Doch beim Graszupfen hat das Pferd den Kopf tief, das Unterkiefer rutscht ein bisschen nach vorne und so kann es mit den Schneidezähnen wunderbar das Gras abzupfen.

Wir haben uns also entschlossen, kein Netz zu verwenden und unseren Pferden – sowohl in der Heuraufe in der Box und im Auslauf – offenes Heu zu geben.

Zum Verständnis: Unsere Pferde sind tagsüber jetzt im Winter auf einem Trail, der wie ein Oval angelegt ist. Wenn sie ihre „narrischen“ fünf Minuten haben, können sie einfach ihrer Bewegungslust freien Lauf lassen und ihre Runden drehen. Und ihr glaubt es kaum, oft fängt sogar mein guter alter Herr Chicco damit an.

Am Trail befinden sich auch zwei Heuraufen – und bei acht Pferden hat jedes immer die Möglichkeit, sich einen Platz an der Raufe zu sichern.

Abends kommen sie in eine Box mit Vorzimmer (Paddock) und auch da haben immer zwei Pferde eine gemeinsame Heuraufe  – ohne Netz!

Ich merke richtig, wie ihr den Kopf schüttelt und meint: ,Das kann nicht funktionieren!‘ Doch ich war der Meinung: Wer zu dick wird, muss sich mehr bewegen, anstatt das Raufutter zu rationieren.  Denn der Verdauungsapparat des Pferdes ist darauf ausgelegt, 16-18 Stunden am Tag unter gemütlicher Fortbewegung zu fressen.

Wir beobachteten wohl, dass diese Pferde, die im vorigen Stall „Futternot bzw Heunot“ hatten, erstmals nicht genug bekamen. Doch mit der Zeit änderte sich das: Jene, die anfangs am gierigsten waren, sah ich oft am Trail spazieren oder auch mit einem Kumpel spielen.

Klar, ein kleines Gerangel um den besten Platz an der Heuraufe gibt es immer wieder mal – das ist auch gut so, denn sie sollen sich ja miteinander auseinandersetzen!

Und weil ich vorher gesagt habe ,Wer zu dick wird, darf sich mehr bewegen‘, möchte ich auch noch meinen kleinen Mustang Pinuu erwähnen. Er war – um es freundlich zu formulieren – rund und gesund, als er zu uns kam. Und auch er wurde richtig sportlich, hat sogar abgenommen, obwohl er in der Woche nur drei Mal von mir im Viereck bewegt wird. Oft ist auch ein Spaziergang  im Gelände dabei, bei dem er gut durchatmen darf ...

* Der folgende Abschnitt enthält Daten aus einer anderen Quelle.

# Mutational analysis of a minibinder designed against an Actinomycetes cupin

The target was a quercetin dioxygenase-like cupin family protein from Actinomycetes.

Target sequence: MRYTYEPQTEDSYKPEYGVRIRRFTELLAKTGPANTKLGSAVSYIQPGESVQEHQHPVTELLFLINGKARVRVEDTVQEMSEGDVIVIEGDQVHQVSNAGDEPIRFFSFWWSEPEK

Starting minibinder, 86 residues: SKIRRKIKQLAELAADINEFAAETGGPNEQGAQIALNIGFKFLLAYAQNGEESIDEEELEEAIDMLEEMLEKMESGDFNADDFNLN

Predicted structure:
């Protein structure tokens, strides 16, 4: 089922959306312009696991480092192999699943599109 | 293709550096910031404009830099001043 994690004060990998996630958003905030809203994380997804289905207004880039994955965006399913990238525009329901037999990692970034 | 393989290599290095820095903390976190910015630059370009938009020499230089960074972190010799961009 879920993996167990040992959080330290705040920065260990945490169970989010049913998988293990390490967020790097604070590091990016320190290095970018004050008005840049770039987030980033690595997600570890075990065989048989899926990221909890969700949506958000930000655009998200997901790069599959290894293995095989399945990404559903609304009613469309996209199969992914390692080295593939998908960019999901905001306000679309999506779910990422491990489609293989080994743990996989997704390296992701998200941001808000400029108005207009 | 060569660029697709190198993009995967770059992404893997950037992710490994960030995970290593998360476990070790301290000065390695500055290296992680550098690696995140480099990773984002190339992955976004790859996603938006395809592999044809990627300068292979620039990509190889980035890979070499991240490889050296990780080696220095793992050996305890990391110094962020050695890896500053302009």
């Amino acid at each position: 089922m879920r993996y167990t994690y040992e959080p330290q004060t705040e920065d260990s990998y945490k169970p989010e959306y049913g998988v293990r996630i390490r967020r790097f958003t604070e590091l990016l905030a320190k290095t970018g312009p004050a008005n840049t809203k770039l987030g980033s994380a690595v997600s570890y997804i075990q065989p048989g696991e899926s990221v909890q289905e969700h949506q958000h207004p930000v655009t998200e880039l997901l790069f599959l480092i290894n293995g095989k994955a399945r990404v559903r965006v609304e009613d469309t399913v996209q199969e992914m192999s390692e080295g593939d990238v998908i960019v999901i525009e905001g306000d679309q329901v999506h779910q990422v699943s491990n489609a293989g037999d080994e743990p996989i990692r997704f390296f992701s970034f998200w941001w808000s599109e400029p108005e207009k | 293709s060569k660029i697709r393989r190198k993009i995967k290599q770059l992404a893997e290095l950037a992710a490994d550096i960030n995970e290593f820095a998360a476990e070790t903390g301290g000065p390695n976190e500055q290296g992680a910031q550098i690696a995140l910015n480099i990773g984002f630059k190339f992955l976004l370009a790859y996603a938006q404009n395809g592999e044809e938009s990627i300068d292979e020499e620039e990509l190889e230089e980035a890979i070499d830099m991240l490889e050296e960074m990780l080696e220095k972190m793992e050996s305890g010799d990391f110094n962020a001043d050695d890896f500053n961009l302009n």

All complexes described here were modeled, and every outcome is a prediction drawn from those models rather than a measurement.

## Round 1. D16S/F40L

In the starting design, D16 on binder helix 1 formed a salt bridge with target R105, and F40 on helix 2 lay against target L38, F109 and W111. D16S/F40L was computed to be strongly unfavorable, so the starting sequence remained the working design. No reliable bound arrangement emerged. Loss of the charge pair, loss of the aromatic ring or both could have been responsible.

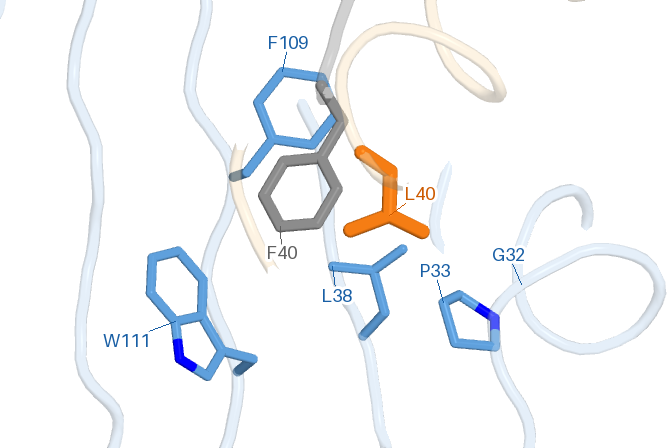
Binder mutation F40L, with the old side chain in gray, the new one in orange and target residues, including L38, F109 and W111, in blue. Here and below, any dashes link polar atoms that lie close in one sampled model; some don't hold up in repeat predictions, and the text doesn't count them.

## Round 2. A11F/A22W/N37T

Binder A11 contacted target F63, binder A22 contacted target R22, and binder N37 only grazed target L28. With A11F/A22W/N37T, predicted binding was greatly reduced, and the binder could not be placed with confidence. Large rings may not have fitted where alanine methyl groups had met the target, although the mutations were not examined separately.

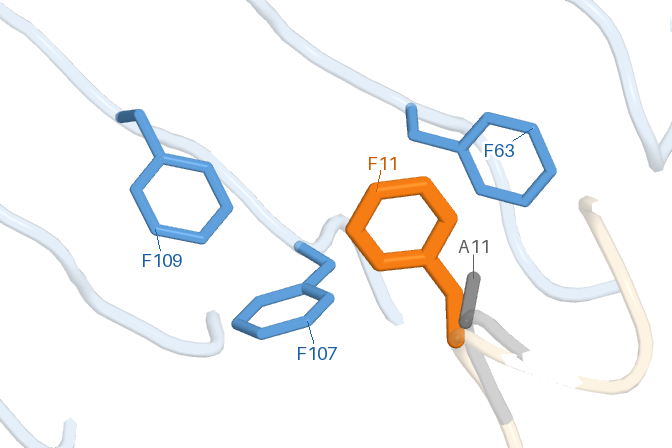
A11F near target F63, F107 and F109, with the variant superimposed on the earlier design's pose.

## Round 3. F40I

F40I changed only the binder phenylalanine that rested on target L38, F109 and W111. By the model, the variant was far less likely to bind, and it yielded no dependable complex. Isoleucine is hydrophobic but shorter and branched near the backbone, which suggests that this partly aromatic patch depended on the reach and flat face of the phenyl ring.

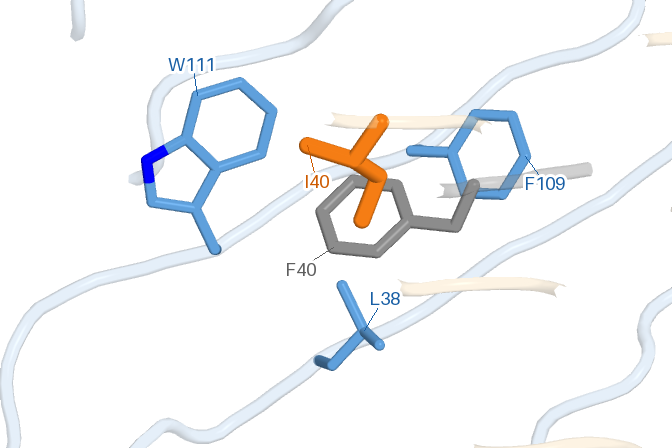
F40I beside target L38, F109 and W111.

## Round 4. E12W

Wir sind der Meinung, dass bei einem Heunetz die Pferde nicht mehr wählen können, was sie fressen, dass dadurch die Gier so groß wird, dass sie nur noch mehr hinunterschlingen und nebenbei auch oft viel Luft mitschlucken. Mag sein, dass einige damit gut zurecht kommen, aber viele leider nicht ...
Genau diese Möglichkeit – es nämlich so zu machen, wie ich es für meine Pferde am besten finde - möchte ich nie mehr missen.